Waiting.

Waiting

I’m pretty good at waiting.  I do it a lot.  Like right now.  My daughter is at her last dance rehearsal so I’m sitting in a Panera.  Waiting.

The trick to waiting is how to pass the time.  Sometimes, I run little errands.  Other times I’ll tackle a knitting project or a book I’d like to finish up.

Today, in Panera, I’m sitting near a group of three older gentlmen.  They’re discussing religion.  As I sat down, they were verbally smacking around Presbyterians.  All three gentlemen, their thick bibles in front of them, agreed that the doctrine of the Presbyterians was not biblical.  This conclusion led them to slap a couple of other sects around then they sagely agreed that all denominations led us to ‘gifts’.  I’m not sure what ‘gifts’ they’re referring to.  I wouldn’t mind a gift headed my way.  That would be awesome.  

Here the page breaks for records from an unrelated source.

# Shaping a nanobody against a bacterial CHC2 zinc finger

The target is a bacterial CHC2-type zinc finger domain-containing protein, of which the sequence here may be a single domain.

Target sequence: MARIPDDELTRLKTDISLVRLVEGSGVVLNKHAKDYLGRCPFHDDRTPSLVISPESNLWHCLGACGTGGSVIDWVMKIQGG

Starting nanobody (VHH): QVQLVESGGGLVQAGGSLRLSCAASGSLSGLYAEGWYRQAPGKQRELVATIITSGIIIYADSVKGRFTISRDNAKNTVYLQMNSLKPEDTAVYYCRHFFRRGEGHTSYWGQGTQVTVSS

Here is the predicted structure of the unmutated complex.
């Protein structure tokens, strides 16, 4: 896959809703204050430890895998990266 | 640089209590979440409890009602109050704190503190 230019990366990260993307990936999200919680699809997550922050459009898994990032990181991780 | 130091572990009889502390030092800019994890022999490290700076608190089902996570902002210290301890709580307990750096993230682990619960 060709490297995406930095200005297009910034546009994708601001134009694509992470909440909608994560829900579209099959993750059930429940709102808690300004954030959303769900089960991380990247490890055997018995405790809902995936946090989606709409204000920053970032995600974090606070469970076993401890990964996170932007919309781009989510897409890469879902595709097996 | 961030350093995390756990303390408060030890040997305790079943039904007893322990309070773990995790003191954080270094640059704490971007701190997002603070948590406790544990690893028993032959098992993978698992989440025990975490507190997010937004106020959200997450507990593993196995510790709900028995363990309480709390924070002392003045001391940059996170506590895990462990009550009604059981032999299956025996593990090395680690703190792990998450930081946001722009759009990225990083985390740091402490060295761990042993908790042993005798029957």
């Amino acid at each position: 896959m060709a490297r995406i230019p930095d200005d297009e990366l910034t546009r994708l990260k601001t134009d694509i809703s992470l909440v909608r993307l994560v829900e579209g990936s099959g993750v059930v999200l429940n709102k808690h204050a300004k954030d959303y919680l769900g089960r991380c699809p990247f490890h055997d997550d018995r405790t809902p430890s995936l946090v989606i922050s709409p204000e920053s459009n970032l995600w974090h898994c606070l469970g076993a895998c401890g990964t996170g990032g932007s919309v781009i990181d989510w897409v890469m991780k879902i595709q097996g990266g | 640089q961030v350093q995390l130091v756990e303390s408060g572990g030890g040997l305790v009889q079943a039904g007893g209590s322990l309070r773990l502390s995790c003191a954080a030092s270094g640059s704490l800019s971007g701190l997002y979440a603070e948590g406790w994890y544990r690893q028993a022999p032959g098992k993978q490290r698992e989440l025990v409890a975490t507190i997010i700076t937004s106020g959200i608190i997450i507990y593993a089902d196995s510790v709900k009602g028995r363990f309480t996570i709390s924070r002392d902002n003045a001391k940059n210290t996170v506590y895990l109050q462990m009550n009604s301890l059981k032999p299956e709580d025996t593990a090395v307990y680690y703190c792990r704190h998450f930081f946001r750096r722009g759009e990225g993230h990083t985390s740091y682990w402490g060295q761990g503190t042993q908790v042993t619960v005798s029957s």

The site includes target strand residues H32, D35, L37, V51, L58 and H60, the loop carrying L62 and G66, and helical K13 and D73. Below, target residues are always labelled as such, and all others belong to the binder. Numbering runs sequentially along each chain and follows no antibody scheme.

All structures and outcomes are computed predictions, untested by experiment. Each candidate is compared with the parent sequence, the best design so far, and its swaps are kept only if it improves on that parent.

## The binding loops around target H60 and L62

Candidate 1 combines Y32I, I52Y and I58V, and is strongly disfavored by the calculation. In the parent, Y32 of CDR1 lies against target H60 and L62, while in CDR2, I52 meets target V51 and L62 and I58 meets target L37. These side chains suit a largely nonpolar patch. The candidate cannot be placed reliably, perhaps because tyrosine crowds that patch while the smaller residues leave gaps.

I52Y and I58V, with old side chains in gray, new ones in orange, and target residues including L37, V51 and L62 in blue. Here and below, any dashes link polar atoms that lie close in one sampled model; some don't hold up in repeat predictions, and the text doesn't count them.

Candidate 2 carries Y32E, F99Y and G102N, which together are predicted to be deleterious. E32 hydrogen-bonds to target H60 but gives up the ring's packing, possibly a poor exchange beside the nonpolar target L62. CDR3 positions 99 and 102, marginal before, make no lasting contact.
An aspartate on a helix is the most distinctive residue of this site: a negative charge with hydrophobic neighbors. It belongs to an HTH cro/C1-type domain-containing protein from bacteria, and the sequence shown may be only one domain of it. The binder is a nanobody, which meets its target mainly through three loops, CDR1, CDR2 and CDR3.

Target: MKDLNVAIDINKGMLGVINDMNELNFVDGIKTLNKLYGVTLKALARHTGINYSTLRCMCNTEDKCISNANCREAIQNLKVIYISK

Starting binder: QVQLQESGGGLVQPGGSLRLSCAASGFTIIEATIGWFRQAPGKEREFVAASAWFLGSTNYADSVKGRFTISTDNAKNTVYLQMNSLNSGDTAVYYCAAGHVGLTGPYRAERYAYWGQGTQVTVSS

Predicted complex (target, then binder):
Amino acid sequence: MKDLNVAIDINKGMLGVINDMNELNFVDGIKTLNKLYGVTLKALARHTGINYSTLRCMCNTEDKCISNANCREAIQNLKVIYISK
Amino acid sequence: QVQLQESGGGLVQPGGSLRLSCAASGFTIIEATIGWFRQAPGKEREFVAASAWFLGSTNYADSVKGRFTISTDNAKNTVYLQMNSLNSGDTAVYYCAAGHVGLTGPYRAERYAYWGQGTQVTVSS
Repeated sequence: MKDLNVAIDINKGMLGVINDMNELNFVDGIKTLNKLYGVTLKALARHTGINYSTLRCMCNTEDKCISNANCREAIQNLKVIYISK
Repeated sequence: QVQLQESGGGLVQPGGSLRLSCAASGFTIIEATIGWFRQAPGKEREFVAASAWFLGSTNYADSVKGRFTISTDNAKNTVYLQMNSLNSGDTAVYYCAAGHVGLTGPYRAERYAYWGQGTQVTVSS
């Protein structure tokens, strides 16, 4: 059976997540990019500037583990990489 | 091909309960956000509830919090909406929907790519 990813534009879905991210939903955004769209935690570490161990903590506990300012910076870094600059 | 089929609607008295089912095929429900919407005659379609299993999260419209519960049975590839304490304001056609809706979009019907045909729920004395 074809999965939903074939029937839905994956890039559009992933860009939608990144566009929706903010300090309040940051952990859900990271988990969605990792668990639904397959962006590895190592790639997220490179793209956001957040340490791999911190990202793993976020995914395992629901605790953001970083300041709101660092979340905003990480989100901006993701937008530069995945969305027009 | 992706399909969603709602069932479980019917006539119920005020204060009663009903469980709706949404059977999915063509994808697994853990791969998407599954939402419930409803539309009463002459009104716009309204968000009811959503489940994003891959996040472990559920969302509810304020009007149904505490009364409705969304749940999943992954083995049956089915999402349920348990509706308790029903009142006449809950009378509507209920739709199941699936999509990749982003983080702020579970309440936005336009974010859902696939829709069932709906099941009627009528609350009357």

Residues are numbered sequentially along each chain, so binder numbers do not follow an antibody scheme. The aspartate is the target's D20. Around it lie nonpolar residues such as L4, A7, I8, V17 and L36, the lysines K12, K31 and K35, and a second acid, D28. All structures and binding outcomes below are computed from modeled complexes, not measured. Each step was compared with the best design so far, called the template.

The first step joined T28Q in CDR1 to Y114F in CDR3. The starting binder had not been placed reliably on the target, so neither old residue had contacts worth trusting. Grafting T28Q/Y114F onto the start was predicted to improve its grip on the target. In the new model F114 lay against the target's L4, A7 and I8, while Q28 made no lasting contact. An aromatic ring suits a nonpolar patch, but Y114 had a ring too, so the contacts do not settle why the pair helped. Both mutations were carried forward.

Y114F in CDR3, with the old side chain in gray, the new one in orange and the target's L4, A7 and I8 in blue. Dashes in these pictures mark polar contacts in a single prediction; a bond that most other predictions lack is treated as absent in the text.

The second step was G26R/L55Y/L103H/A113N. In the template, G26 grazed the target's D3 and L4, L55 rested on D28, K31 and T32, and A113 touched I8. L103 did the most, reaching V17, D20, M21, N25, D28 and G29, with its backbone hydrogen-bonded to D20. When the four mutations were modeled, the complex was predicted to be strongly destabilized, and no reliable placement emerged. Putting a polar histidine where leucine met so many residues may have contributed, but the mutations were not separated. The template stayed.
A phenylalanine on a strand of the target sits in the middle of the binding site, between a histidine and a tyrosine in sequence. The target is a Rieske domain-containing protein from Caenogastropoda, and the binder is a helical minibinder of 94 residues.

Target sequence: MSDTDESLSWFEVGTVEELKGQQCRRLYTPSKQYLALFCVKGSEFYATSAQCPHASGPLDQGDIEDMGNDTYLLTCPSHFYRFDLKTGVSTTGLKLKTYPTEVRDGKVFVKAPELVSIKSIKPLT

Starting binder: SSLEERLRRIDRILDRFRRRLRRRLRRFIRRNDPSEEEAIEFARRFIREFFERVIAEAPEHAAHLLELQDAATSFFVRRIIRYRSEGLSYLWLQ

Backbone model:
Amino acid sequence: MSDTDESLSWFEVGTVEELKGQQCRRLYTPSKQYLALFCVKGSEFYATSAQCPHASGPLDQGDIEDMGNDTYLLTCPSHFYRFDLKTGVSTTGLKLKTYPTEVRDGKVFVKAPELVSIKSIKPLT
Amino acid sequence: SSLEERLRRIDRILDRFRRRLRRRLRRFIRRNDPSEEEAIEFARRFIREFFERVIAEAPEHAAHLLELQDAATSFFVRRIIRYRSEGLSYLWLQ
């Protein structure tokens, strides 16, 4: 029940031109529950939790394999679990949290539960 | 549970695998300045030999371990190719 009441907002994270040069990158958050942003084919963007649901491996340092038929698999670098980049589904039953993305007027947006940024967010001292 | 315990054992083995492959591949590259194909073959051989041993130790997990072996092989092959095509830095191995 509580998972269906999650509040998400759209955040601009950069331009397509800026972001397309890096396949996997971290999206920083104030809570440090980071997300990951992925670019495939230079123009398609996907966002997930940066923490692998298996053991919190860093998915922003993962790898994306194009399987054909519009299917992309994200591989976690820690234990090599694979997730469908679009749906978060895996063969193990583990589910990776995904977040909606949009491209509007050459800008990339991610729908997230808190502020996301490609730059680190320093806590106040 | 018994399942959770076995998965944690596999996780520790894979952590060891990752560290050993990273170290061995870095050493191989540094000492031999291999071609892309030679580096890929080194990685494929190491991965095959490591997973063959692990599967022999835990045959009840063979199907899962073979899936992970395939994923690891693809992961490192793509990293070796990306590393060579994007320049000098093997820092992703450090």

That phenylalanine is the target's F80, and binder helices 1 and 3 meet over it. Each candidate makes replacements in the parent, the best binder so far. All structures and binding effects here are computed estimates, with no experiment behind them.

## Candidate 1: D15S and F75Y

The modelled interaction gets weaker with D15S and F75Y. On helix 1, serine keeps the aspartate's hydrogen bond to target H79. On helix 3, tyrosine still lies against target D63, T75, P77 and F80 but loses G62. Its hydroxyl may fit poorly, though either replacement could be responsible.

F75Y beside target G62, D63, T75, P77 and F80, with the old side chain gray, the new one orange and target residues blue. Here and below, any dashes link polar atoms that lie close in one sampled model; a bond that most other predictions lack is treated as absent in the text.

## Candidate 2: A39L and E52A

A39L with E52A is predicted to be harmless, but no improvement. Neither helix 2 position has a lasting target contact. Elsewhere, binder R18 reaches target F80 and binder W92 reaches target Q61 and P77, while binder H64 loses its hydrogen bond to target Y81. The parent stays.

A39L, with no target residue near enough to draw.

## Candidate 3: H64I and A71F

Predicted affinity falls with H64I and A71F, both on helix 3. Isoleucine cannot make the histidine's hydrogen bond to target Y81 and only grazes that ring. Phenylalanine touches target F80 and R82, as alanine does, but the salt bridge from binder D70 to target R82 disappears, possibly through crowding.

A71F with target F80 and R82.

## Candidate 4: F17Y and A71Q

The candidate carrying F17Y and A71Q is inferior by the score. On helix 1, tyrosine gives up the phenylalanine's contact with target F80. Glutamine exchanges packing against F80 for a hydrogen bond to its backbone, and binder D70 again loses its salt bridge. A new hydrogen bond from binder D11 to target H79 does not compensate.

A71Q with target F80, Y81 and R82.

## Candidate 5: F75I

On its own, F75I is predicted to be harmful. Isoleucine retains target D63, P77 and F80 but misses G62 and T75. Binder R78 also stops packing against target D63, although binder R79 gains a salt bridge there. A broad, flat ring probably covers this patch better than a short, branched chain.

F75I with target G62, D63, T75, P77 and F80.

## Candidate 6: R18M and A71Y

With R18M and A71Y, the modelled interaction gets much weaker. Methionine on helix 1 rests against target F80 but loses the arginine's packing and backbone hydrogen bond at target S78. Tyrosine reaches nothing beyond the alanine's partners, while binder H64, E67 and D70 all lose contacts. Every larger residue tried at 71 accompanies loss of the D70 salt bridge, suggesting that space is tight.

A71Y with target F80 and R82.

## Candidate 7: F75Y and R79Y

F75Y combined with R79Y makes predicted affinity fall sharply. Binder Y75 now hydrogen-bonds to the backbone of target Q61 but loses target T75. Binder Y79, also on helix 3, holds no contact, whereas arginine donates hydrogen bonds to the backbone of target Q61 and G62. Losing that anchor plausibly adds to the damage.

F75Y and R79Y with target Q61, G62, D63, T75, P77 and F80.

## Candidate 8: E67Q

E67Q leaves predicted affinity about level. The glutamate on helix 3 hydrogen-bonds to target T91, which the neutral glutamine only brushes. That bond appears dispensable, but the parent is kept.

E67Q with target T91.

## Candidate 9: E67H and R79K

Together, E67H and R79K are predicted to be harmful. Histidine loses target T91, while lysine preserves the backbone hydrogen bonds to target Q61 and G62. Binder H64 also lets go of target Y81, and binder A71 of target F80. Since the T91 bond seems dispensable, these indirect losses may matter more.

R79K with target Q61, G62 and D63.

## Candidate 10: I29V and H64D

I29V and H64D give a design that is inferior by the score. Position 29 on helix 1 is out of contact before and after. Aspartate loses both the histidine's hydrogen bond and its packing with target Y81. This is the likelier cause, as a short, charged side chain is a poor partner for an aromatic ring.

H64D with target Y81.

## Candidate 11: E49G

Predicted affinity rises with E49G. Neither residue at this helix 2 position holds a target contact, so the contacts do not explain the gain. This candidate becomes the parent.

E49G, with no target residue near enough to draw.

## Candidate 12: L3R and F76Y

A part of me wants to join their conversation.  Not because I want to ridicule their beliefs or mock their certainty that a person like me will burn in hell, but because I want to understand why they believe what they believe.  Religion is fascinating to me.  I suppose that’s why I attended a Catholic university.  (Either that or because it was the only close university with my chosen major.). My favorite classes in college were religion.  Religious study was required.  It wasn’t an indoctrination into the Catholic Church, either.  We looked at faith critically, seeking to understand. One of the classes we attended required us to attend several different types of worship services.  The most touching was the visit to a local mosque.

The Muslim community was pretty strapped for cash but had managed to acquire an old house to hold daily services.  A group of us attended with our professor.  The professor was very respectful and demanded that we be as well.  Women in the class wore scarves and sat on the women’s side.  Men on their side.  We participated as fully as possible.  At the end of the service, the mosque’s leader presented our professor with a leather bound copy of the Q’aran.  Our professor was humble in her acceptance of this gift and she tearfully thanked the giver.

I wonder what’s become of that mosque, of the community of people that showed us grace, courage and faith.  I hope they’re safe and happy and have led lives of peace and purpose.  That’s all any of us can hope to do.